DANUBE study was an open-label, randomized, controlled phase III trial conducted in 224 academic/hospital centres in 23 countries, recruiting untreated, non-surgically removable, locally advanced or metastatic urethra cancer patients over the age of 18 in a randomized 1:1:1 to three groups: Durvalumab single drug group, 1500 mg, static drops, 1/4 week; Durvalumab combined qumei monoantigroup, 1500 mg plus 75 mg, with 4 sessions in a series, then Durvalumab maintenance (1500 mg/4 weeks); standard chemotherapy group, Gissythabhamidan plus capratin or Gissythab.
end point of the joint is overall survival.
November 24, 2015 - March 21, 2017, a total of 1,032 patients were randomly divided into three groups, 346 in Durvalumab single-drug group, 342 in the joint group, and 344 in the chemotherapy group.
as of January 27, 2020, the mid-level follow-up period was 41.2 months.
in the high PD-L1 expression population, the medium overall survival of Durvalumab single-drug and chemotherapy groups was 14.4 months vs 12.1 months (HR 0.89, 95% CI 0.71).
in the intended therapy population, the medium overall survival of the combined and chemotherapy groups was 15.1 months vs 12.1 months (0.85, 0.72-1.02, p-0.075), respectively.

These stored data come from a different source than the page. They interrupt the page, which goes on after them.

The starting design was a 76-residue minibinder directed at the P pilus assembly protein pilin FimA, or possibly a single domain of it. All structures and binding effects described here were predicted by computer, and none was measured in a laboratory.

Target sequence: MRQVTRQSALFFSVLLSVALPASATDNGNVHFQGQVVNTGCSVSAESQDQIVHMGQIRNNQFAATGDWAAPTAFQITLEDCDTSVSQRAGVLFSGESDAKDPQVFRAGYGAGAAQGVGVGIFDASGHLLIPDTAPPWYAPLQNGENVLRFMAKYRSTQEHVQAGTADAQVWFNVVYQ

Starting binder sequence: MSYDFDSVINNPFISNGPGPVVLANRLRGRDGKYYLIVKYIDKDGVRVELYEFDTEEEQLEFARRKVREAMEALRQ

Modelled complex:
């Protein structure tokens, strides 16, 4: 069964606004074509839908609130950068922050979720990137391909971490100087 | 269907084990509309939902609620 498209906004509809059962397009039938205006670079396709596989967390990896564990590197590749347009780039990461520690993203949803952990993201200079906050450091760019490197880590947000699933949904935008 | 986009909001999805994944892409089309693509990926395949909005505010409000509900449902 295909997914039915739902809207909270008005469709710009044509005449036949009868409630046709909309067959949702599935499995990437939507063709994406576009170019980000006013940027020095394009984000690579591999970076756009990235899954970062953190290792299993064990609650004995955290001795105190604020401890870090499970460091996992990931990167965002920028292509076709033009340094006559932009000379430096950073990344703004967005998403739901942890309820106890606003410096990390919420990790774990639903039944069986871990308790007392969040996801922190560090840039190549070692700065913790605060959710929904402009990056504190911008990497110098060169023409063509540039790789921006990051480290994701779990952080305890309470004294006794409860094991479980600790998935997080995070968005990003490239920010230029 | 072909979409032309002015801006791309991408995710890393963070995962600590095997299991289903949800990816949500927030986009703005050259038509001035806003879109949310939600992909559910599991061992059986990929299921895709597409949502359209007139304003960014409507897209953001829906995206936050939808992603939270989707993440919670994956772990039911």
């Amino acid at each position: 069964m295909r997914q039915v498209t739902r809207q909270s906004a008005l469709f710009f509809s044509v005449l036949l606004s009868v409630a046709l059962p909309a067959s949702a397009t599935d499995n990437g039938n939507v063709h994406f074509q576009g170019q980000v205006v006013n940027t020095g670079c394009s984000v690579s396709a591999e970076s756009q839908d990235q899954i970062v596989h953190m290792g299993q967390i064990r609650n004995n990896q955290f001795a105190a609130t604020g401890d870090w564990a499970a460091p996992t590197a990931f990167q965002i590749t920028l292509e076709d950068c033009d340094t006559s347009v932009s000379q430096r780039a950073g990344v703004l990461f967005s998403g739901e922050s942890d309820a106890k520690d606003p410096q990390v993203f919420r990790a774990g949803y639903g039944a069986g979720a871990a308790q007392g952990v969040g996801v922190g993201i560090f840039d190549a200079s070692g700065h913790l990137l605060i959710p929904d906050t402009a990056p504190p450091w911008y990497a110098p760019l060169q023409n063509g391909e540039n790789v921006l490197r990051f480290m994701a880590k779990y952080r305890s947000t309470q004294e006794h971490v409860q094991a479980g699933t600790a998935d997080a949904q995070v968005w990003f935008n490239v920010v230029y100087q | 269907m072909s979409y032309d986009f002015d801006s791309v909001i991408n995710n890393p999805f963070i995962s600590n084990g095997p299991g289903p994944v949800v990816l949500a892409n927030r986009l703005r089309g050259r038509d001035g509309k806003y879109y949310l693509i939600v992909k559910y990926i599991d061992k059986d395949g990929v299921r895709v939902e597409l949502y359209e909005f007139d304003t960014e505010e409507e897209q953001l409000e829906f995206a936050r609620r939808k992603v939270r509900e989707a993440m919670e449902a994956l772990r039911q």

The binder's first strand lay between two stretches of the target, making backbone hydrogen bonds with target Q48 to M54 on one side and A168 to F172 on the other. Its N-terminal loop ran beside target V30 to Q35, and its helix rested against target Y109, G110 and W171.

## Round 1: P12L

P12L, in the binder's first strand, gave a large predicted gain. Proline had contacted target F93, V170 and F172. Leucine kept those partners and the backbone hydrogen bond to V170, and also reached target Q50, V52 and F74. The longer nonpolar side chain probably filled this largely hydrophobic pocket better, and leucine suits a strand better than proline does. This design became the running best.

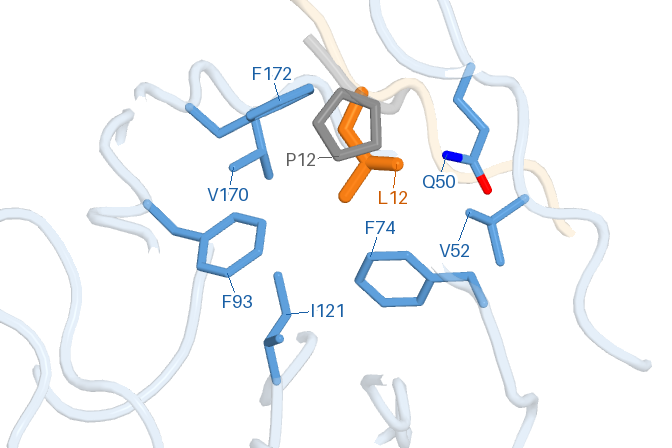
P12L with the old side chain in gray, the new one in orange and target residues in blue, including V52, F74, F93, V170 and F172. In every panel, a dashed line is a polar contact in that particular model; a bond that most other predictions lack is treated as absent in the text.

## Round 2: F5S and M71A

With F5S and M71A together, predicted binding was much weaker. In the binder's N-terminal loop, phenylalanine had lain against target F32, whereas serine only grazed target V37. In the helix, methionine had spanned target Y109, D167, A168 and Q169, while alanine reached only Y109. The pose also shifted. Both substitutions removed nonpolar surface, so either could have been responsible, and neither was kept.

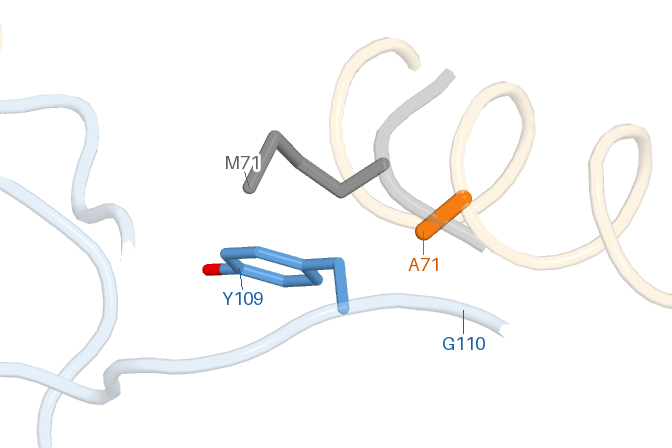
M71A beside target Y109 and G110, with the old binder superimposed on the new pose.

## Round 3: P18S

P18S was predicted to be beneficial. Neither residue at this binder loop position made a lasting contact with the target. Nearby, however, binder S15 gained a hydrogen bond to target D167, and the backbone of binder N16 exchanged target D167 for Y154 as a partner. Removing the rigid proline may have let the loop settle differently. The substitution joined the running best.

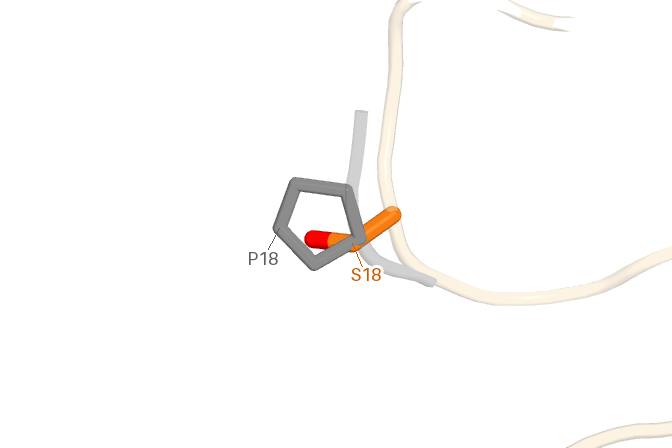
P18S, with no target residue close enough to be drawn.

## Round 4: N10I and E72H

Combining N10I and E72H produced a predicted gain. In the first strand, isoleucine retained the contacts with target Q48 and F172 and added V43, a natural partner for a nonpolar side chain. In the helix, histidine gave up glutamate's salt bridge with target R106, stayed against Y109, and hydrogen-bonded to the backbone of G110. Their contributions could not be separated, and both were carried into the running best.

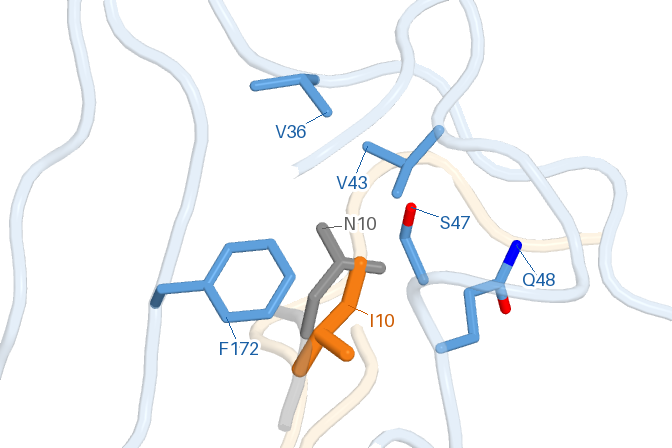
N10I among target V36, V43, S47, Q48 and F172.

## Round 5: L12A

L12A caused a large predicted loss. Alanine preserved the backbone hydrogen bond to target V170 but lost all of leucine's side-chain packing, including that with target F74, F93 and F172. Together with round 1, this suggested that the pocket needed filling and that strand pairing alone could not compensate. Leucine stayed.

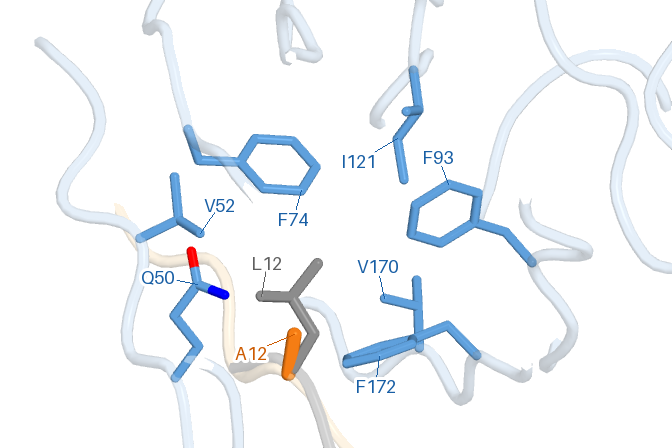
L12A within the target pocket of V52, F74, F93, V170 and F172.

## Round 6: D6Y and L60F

In the safe population, there were 47 (14%) 3/4 treatment-related adverse reactions in 345 patients in the Durvalumab single-drug group, while 93 cases (27%) and 188 (60%) were reported in the combined and chemotherapy groups, respectively.

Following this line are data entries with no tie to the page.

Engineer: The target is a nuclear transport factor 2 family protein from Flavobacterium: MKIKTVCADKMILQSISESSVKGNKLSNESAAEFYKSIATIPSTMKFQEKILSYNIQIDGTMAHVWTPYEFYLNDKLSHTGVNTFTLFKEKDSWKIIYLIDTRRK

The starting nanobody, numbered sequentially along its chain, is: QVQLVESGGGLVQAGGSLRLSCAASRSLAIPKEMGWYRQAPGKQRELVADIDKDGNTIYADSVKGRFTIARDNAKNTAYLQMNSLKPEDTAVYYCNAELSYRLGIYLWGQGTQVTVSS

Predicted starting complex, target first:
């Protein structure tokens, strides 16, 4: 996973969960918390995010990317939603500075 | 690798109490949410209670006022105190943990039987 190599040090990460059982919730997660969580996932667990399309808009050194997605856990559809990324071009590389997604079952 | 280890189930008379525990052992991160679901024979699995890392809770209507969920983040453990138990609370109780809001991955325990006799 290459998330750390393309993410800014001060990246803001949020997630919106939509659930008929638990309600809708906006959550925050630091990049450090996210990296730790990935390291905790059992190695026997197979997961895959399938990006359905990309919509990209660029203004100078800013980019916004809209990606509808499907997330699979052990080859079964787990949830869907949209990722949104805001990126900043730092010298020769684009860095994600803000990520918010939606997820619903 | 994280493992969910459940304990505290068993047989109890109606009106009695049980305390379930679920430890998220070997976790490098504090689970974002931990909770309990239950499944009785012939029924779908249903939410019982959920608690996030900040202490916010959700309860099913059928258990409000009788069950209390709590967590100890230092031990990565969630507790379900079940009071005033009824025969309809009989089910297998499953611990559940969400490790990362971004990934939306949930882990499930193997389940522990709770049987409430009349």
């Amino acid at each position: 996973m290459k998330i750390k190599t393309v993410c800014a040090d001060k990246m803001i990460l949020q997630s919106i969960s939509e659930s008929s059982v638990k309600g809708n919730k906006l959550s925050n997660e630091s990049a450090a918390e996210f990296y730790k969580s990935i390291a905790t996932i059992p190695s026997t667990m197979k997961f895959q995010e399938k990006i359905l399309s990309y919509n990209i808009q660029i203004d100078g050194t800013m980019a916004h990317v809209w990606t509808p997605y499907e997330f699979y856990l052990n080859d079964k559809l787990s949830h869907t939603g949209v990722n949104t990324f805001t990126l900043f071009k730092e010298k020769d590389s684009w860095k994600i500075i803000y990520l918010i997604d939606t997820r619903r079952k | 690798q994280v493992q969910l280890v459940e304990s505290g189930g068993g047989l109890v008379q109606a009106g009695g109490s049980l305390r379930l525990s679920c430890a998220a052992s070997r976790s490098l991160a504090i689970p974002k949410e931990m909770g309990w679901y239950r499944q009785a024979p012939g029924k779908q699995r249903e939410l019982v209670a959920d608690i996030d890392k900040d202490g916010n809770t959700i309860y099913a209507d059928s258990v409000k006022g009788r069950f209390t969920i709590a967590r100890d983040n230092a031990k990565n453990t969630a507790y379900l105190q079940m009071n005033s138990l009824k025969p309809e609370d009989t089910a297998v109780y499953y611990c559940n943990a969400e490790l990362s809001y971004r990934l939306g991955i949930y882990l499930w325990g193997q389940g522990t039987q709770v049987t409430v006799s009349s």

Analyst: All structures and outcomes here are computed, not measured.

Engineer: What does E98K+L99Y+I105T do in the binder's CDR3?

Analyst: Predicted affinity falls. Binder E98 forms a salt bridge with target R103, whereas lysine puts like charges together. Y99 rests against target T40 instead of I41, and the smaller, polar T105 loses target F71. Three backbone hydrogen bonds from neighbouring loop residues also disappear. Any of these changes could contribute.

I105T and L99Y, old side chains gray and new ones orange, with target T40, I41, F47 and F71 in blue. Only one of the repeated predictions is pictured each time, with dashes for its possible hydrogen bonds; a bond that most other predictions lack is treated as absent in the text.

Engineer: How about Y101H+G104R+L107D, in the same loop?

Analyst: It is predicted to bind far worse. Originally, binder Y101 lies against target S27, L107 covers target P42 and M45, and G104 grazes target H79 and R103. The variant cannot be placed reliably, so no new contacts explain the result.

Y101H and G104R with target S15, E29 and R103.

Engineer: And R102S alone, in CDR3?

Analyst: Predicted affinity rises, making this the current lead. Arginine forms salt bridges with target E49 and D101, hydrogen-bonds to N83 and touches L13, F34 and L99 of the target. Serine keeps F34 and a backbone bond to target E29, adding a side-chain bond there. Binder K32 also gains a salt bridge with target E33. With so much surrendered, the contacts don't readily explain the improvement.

The most common level 3/4 treatment-related adverse reactions in the Durvalumab single-drug group and in the joint group were increased lipase (7 cases (2 per cent) and 16 cases (5 per cent) respectively), and the most common type of chemotherapy was a decrease in neutral granulocytes (66 cases (21 per cent).
30 cases (9%), 78 cases (23%) and 50 cases (16%) of severe treatment-related adverse reactions occurred in the Single Drug Group, the Joint Group and the Chemotherapy Group, respectively, and 2 cases, 2 cases and 1 case of death from drug toxicity were reported.
study did not reach any of the main joint endpoints.
further research is needed to identify the efficacy of immuno-checkpoint inhibitors alone or in a joint programme for patients with metastatic urethra cancer who have not been treated in the past.